┌──

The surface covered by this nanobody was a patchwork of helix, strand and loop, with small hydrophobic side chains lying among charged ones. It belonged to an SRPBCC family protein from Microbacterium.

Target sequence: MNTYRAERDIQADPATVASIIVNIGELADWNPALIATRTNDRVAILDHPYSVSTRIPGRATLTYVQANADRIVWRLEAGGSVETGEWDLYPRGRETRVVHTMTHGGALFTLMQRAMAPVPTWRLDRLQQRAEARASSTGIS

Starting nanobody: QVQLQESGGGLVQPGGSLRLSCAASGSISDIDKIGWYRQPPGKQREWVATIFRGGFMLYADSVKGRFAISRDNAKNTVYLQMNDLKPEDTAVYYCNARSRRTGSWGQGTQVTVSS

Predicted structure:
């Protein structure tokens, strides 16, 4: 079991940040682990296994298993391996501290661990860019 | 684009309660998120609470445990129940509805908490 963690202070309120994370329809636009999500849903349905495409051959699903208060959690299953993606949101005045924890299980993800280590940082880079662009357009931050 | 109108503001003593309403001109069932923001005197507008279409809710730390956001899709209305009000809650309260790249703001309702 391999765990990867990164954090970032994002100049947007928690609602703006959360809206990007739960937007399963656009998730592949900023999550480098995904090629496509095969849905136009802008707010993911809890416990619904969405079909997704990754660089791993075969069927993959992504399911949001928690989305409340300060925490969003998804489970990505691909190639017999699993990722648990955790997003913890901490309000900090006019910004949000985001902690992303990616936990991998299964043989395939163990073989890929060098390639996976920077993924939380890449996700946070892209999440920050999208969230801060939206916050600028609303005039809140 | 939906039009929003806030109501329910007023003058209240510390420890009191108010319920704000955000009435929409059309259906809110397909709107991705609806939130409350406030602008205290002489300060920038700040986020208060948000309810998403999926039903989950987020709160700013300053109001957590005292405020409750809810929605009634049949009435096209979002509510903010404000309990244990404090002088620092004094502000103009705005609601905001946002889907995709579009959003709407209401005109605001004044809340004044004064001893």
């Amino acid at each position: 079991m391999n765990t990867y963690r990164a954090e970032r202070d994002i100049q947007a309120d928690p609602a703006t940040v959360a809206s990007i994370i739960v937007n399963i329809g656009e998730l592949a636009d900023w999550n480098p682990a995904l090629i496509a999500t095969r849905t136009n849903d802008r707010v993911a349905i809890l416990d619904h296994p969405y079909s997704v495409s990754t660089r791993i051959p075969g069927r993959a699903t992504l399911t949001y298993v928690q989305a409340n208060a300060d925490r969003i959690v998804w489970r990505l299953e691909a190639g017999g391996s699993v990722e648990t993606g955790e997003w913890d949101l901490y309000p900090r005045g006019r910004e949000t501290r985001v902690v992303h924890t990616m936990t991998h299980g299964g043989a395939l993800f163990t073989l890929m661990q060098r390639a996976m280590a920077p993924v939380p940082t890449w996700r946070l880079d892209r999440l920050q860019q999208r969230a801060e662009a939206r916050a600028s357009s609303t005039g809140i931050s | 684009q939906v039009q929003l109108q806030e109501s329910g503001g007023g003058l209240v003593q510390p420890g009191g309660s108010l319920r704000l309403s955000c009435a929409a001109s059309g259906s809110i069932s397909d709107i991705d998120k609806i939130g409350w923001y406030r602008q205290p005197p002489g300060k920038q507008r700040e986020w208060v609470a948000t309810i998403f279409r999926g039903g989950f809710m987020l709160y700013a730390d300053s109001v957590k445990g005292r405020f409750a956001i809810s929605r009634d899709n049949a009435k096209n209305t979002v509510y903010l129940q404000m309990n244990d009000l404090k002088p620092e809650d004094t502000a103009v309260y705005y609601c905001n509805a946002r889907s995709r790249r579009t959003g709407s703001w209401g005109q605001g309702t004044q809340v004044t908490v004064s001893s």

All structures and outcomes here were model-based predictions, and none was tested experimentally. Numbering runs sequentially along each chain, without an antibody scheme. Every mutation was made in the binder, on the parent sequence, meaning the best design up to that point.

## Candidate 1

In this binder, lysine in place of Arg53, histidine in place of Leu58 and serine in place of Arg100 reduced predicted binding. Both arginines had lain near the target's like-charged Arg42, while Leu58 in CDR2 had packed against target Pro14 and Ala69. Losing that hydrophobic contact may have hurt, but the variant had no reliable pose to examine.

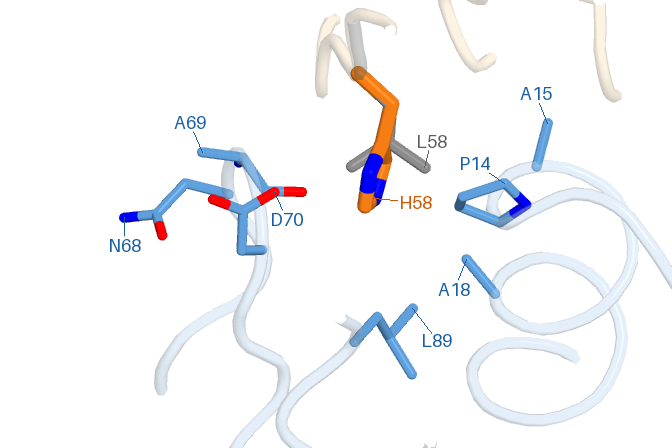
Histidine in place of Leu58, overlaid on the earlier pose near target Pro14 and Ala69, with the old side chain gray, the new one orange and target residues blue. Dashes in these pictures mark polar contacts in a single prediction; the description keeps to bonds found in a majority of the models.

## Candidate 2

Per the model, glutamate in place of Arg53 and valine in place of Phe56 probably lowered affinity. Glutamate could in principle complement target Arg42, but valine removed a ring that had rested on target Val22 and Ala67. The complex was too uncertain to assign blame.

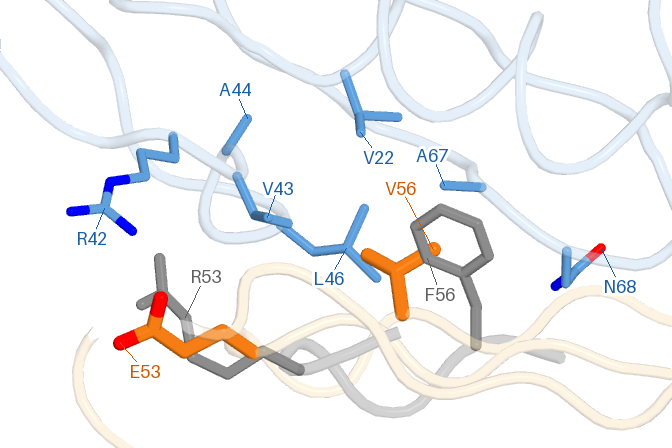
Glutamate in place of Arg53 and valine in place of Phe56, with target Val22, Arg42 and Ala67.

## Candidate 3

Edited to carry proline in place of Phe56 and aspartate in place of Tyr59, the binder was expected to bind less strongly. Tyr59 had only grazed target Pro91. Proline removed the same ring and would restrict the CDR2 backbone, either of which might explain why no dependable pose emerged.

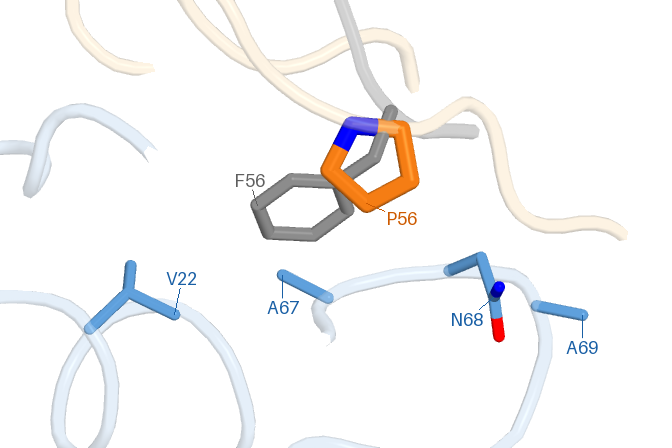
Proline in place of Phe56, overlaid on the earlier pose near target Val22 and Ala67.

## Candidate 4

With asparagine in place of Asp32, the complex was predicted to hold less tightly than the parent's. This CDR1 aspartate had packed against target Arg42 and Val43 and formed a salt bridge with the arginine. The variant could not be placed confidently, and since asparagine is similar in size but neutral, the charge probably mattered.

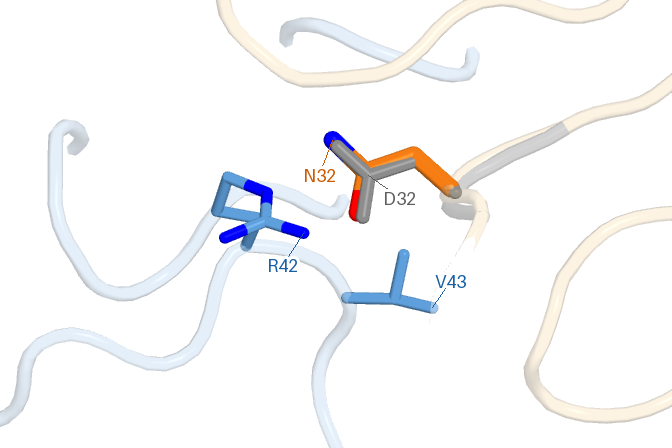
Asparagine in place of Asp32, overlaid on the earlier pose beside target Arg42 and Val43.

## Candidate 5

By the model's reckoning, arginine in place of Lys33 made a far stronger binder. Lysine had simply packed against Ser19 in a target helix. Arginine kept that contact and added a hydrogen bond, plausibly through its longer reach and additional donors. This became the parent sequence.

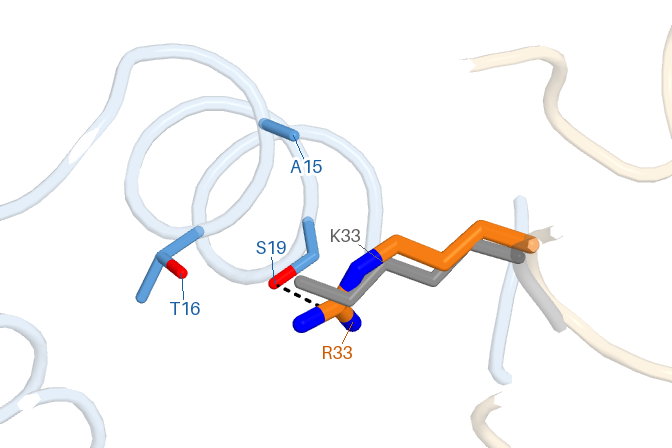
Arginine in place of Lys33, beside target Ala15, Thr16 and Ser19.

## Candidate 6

└──

• **ACTION ITEM**
What is needed is an exact repetition of every line from the line with "Asparagine in place of Asp32, overlaid" to the end of the data above, both ends included, with no pictures.

• **ANSWER TO THE EXERCISE**
Asparagine in place of Asp32, overlaid on the earlier pose beside target Arg42 and Val43.

## Candidate 5

By the model's reckoning, arginine in place of Lys33 made a far stronger binder. Lysine had simply packed against Ser19 in a target helix. Arginine kept that contact and added a hydrogen bond, plausibly through its longer reach and additional donors. This became the parent sequence.

Arginine in place of Lys33, beside target Ala15, Thr16 and Ser19.

## Candidate 6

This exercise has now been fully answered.